» Problem to solve
The answer is to be an exact copy of the lines below running from the line with "## M13W, L59I, A63L and I71Y" down to the line with "## R8S, N18H, L59E and E66D", both ends included, and nothing more.

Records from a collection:
※ ※ ※
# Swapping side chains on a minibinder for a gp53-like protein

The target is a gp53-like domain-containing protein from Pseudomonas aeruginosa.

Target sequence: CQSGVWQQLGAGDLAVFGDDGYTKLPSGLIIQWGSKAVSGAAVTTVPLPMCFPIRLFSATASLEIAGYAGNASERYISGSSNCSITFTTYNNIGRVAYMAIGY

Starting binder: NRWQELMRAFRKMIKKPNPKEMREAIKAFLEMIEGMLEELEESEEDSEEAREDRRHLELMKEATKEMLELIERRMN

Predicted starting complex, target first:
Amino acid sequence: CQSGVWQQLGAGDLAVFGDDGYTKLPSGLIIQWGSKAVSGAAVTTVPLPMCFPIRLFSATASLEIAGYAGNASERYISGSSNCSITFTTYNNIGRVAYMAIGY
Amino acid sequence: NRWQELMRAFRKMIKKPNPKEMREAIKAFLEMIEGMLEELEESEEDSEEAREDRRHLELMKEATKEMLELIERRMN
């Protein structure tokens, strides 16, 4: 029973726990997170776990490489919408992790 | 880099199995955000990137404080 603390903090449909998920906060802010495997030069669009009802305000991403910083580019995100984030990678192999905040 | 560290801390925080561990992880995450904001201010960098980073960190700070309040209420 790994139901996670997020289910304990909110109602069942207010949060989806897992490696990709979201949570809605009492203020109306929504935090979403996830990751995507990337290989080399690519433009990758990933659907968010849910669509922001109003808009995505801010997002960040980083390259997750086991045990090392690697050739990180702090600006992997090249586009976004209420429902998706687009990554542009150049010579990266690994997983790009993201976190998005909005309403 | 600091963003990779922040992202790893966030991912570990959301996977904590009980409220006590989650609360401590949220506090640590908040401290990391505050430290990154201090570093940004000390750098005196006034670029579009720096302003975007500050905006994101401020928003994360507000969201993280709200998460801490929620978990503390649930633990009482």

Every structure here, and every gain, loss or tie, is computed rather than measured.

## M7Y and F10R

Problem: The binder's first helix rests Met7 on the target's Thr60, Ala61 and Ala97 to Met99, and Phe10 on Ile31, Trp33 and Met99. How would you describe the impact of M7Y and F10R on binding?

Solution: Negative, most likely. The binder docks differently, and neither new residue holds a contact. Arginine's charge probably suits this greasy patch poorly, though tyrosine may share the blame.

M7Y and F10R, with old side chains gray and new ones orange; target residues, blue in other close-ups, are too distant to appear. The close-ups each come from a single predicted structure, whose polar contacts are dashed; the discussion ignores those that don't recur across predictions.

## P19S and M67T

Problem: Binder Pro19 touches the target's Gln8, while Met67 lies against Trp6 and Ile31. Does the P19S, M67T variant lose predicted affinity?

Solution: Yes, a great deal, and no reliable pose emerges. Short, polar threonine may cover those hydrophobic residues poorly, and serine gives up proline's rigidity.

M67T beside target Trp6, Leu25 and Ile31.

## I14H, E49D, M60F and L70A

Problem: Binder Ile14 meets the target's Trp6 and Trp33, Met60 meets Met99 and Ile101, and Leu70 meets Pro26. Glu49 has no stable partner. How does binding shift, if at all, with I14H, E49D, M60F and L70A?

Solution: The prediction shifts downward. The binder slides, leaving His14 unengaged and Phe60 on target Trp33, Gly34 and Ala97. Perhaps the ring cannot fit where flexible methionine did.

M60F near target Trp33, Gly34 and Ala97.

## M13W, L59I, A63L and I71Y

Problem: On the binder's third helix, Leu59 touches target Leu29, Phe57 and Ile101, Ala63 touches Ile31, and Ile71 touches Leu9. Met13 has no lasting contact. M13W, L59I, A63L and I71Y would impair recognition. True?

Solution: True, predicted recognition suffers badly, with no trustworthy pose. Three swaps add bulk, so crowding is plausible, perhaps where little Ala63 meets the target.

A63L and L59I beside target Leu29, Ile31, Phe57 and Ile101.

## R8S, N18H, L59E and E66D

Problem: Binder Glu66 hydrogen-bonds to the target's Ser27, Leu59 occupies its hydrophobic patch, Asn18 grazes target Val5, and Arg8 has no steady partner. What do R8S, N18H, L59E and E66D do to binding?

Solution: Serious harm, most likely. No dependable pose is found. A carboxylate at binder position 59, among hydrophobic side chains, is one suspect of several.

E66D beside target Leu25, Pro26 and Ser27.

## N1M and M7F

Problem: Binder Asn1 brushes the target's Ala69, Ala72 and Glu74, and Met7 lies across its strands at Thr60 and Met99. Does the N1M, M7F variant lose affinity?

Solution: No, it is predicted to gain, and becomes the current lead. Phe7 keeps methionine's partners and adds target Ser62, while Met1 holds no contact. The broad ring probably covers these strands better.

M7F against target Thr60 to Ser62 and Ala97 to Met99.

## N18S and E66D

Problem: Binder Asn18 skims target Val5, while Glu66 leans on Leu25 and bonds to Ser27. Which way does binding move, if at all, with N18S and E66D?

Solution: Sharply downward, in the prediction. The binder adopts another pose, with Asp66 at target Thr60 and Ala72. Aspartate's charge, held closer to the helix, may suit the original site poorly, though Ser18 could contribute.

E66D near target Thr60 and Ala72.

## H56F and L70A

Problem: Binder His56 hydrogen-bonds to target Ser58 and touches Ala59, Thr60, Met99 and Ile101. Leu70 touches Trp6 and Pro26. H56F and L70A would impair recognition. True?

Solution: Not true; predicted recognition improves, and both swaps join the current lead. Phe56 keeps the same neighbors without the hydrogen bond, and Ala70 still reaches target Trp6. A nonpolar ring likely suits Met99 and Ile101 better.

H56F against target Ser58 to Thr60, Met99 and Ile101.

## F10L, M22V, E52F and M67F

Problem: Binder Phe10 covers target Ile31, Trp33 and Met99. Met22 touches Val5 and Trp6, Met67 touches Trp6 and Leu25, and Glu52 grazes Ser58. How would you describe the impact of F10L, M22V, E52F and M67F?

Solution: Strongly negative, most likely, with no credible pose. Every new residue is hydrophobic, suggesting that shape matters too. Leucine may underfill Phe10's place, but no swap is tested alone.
※ ※ ※
» Answer section
## M13W, L59I, A63L and I71Y

Problem: On the binder's third helix, Leu59 touches target Leu29, Phe57 and Ile101, Ala63 touches Ile31, and Ile71 touches Leu9. Met13 has no lasting contact. M13W, L59I, A63L and I71Y would impair recognition. True?

Solution: True, predicted recognition suffers badly, with no trustworthy pose. Three swaps add bulk, so crowding is plausible, perhaps where little Ala63 meets the target.

A63L and L59I beside target Leu29, Ile31, Phe57 and Ile101.

## R8S, N18H, L59E and E66D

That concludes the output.